TASK » Exclude all images and print the entries below exactly.

__________________________________________________

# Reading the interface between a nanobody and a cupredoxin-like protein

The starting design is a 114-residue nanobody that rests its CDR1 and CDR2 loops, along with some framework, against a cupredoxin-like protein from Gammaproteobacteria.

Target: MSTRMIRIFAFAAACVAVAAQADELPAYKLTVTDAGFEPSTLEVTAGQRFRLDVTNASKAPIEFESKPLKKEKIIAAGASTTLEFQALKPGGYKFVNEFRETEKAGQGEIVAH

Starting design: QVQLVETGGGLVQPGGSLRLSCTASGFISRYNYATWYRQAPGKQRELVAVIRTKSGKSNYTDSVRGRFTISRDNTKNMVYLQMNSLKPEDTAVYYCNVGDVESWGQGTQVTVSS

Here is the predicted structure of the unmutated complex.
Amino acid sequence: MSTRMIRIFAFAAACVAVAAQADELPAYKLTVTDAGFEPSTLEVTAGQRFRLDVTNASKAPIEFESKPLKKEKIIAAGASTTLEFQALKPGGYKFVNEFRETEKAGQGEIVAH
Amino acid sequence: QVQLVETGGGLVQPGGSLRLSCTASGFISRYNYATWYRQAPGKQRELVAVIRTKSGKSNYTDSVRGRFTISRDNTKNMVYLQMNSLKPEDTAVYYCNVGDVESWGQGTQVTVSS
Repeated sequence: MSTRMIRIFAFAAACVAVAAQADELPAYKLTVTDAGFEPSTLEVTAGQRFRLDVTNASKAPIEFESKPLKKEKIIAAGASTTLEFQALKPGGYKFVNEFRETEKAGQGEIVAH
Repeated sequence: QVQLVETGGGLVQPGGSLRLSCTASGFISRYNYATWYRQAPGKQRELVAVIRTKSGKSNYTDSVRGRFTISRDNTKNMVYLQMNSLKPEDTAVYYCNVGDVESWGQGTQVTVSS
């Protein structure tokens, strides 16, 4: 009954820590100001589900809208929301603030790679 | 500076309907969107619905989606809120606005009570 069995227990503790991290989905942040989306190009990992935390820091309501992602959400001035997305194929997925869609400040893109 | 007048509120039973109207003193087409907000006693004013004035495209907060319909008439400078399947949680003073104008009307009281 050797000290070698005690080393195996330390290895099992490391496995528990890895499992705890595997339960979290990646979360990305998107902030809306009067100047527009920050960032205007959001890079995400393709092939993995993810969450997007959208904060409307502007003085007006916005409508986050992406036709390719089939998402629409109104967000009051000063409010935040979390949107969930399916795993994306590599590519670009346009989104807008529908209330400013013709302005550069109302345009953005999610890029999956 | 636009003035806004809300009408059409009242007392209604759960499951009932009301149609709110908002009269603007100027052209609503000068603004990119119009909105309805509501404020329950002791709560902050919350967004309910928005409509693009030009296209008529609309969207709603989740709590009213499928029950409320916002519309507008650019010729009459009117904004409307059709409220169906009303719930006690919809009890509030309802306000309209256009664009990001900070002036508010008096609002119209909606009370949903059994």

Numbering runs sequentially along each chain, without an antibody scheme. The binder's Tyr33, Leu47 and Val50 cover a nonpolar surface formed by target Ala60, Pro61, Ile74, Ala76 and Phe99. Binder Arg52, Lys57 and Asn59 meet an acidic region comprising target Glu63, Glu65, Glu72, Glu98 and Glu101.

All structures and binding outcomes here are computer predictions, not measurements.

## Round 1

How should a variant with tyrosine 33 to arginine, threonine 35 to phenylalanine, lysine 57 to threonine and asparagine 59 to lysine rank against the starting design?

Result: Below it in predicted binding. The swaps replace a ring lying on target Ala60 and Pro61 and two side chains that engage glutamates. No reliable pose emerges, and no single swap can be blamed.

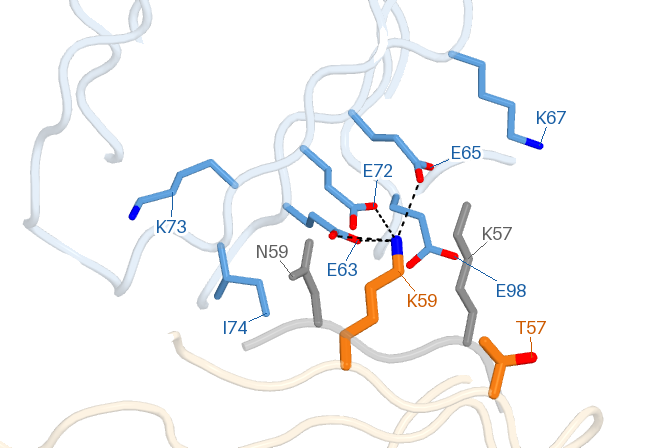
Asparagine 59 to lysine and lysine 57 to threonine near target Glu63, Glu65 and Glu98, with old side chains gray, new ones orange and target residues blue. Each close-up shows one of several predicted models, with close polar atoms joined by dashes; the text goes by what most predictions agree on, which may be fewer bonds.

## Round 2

__________________________________________________

EXERCISE OUTPUT »
# Reading the interface between a nanobody and a cupredoxin-like protein

The starting design is a 114-residue nanobody that rests its CDR1 and CDR2 loops, along with some framework, against a cupredoxin-like protein from Gammaproteobacteria.

Target: MSTRMIRIFAFAAACVAVAAQADELPAYKLTVTDAGFEPSTLEVTAGQRFRLDVTNASKAPIEFESKPLKKEKIIAAGASTTLEFQALKPGGYKFVNEFRETEKAGQGEIVAH

Starting design: QVQLVETGGGLVQPGGSLRLSCTASGFISRYNYATWYRQAPGKQRELVAVIRTKSGKSNYTDSVRGRFTISRDNTKNMVYLQMNSLKPEDTAVYYCNVGDVESWGQGTQVTVSS

Here is the predicted structure of the unmutated complex.
Amino acid sequence: MSTRMIRIFAFAAACVAVAAQADELPAYKLTVTDAGFEPSTLEVTAGQRFRLDVTNASKAPIEFESKPLKKEKIIAAGASTTLEFQALKPGGYKFVNEFRETEKAGQGEIVAH
Amino acid sequence: QVQLVETGGGLVQPGGSLRLSCTASGFISRYNYATWYRQAPGKQRELVAVIRTKSGKSNYTDSVRGRFTISRDNTKNMVYLQMNSLKPEDTAVYYCNVGDVESWGQGTQVTVSS
Repeated sequence: MSTRMIRIFAFAAACVAVAAQADELPAYKLTVTDAGFEPSTLEVTAGQRFRLDVTNASKAPIEFESKPLKKEKIIAAGASTTLEFQALKPGGYKFVNEFRETEKAGQGEIVAH
Repeated sequence: QVQLVETGGGLVQPGGSLRLSCTASGFISRYNYATWYRQAPGKQRELVAVIRTKSGKSNYTDSVRGRFTISRDNTKNMVYLQMNSLKPEDTAVYYCNVGDVESWGQGTQVTVSS
């Protein structure tokens, strides 16, 4: 009954820590100001589900809208929301603030790679 | 500076309907969107619905989606809120606005009570 069995227990503790991290989905942040989306190009990992935390820091309501992602959400001035997305194929997925869609400040893109 | 007048509120039973109207003193087409907000006693004013004035495209907060319909008439400078399947949680003073104008009307009281 050797000290070698005690080393195996330390290895099992490391496995528990890895499992705890595997339960979290990646979360990305998107902030809306009067100047527009920050960032205007959001890079995400393709092939993995993810969450997007959208904060409307502007003085007006916005409508986050992406036709390719089939998402629409109104967000009051000063409010935040979390949107969930399916795993994306590599590519670009346009989104807008529908209330400013013709302005550069109302345009953005999610890029999956 | 636009003035806004809300009408059409009242007392209604759960499951009932009301149609709110908002009269603007100027052209609503000068603004990119119009909105309805509501404020329950002791709560902050919350967004309910928005409509693009030009296209008529609309969207709603989740709590009213499928029950409320916002519309507008650019010729009459009117904004409307059709409220169906009303719930006690919809009890509030309802306000309209256009664009990001900070002036508010008096609002119209909606009370949903059994």

Numbering runs sequentially along each chain, without an antibody scheme. The binder's Tyr33, Leu47 and Val50 cover a nonpolar surface formed by target Ala60, Pro61, Ile74, Ala76 and Phe99. Binder Arg52, Lys57 and Asn59 meet an acidic region comprising target Glu63, Glu65, Glu72, Glu98 and Glu101.

All structures and binding outcomes here are computer predictions, not measurements.

## Round 1

How should a variant with tyrosine 33 to arginine, threonine 35 to phenylalanine, lysine 57 to threonine and asparagine 59 to lysine rank against the starting design?

Result: Below it in predicted binding. The swaps replace a ring lying on target Ala60 and Pro61 and two side chains that engage glutamates. No reliable pose emerges, and no single swap can be blamed.

Asparagine 59 to lysine and lysine 57 to threonine near target Glu63, Glu65 and Glu98, with old side chains gray, new ones orange and target residues blue. Each close-up shows one of several predicted models, with close polar atoms joined by dashes; the text goes by what most predictions agree on, which may be fewer bonds.

## Round 2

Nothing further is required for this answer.